Some small privately run businesses, such as restaurants and some
personal service businesses will continue to exist, and any citizen is free to
seek and accept employment in any private business with 5 or fewer members,
founders and their family members included. Should a family or household
consist of more than 5 persons and wish to establish an enterprise, they may do
so, but under the regulations established by that city for such organizations,
but they may not employ other non-family member citizens.
3.F – Abolition of
the Wages System. Income Separated from Work, with universal access to needs.
The wages system is abolished. No pay will be received or provided by
cooperative or private businesses in any currency local or universal nor in
kind.
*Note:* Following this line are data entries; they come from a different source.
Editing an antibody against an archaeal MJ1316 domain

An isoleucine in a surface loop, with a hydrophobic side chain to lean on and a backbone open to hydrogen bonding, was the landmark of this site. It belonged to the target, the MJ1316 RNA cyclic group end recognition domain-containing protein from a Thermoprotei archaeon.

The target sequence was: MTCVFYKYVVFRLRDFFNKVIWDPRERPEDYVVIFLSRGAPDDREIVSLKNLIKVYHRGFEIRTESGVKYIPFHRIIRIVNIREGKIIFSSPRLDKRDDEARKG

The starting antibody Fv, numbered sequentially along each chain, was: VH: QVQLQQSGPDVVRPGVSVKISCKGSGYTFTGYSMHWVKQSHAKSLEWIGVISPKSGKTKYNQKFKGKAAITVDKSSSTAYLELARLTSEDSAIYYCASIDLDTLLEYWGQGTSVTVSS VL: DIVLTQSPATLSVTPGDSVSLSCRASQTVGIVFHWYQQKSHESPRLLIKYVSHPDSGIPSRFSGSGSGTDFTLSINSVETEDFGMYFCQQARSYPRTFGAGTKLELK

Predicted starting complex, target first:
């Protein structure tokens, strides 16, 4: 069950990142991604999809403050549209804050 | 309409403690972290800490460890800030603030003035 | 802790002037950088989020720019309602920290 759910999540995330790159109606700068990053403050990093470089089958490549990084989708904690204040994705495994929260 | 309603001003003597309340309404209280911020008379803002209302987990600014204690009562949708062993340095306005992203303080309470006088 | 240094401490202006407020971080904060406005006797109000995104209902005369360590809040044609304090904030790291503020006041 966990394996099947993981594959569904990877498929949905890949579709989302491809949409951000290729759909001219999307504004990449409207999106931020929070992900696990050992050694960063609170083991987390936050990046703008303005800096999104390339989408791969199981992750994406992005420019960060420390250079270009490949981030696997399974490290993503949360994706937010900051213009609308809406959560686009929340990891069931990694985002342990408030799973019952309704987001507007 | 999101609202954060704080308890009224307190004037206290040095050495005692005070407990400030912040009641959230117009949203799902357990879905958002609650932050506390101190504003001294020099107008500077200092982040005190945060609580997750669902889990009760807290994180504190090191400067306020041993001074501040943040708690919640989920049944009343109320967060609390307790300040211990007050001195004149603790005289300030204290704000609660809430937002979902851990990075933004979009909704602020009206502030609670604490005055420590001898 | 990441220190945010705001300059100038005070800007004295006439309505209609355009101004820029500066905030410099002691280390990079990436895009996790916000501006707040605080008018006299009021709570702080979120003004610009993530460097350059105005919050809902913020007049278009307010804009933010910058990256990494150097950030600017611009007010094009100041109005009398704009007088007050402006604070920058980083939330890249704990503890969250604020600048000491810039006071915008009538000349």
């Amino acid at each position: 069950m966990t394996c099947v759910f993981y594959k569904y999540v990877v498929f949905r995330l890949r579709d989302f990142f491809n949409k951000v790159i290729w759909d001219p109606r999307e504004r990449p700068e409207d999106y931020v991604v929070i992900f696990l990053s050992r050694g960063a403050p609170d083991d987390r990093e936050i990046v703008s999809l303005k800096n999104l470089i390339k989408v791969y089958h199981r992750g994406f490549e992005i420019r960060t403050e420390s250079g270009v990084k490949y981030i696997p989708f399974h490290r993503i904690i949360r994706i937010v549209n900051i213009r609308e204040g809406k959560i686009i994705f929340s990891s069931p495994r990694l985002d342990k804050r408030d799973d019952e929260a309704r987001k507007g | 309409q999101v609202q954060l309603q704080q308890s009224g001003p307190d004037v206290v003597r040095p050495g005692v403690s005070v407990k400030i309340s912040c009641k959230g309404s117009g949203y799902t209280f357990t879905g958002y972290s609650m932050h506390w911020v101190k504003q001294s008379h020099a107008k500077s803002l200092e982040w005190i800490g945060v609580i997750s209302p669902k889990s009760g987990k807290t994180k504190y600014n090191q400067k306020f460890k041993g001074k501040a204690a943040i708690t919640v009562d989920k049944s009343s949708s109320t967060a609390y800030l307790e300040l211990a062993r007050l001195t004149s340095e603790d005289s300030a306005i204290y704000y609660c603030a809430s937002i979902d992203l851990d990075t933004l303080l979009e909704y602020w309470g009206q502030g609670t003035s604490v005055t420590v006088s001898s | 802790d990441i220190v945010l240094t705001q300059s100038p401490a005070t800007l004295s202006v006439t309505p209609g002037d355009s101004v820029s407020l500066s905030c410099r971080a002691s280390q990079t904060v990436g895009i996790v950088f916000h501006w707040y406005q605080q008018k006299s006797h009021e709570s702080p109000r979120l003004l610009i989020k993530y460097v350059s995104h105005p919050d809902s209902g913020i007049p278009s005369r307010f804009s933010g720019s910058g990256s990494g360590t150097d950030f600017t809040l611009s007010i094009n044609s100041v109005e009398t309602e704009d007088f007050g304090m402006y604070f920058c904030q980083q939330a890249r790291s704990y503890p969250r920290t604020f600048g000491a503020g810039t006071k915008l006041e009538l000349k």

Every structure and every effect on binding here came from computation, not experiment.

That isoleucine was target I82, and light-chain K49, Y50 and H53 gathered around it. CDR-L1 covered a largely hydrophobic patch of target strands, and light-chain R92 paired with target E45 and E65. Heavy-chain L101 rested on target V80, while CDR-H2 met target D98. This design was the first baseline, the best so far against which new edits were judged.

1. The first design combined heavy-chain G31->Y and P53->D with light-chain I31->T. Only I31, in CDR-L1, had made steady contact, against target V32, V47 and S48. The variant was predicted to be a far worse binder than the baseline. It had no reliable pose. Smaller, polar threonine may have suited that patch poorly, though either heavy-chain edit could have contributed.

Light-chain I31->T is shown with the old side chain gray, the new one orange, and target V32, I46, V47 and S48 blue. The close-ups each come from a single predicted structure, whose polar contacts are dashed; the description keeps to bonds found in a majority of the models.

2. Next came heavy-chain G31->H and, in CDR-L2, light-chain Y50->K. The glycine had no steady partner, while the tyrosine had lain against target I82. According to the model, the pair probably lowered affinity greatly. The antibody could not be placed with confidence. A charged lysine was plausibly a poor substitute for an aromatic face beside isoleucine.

All citizens’ material needs are provided for by the guaranteed universal
income through the direct transfer by the local and global public finance
agencies, and by the rights and duties of their citizenship in their respective
city.
Payment in global money may be provided to opting out individuals, though such payments may never exceed 1% of the funds provided to the city by the global authority.
Education, housing, health care, access to wi-fi internet and related
networks, transportation within the boundaries of one’s city, and meals at a
common neighborhood cafeteria (which may not be required by the city or
township for more a maximum than one meal a week at the most should this be a
local cultural and social norm established by its citizens, but which will be
available to all in the neighborhood provided they inform the cafeteria’s staff
of their intention to be present for the meal no later than at the closing time
of the previous meal that same day), will all be provided free of charge to all
citizens and a certain number of guests to be determined by each city or each
neighborhood as each city or township decides.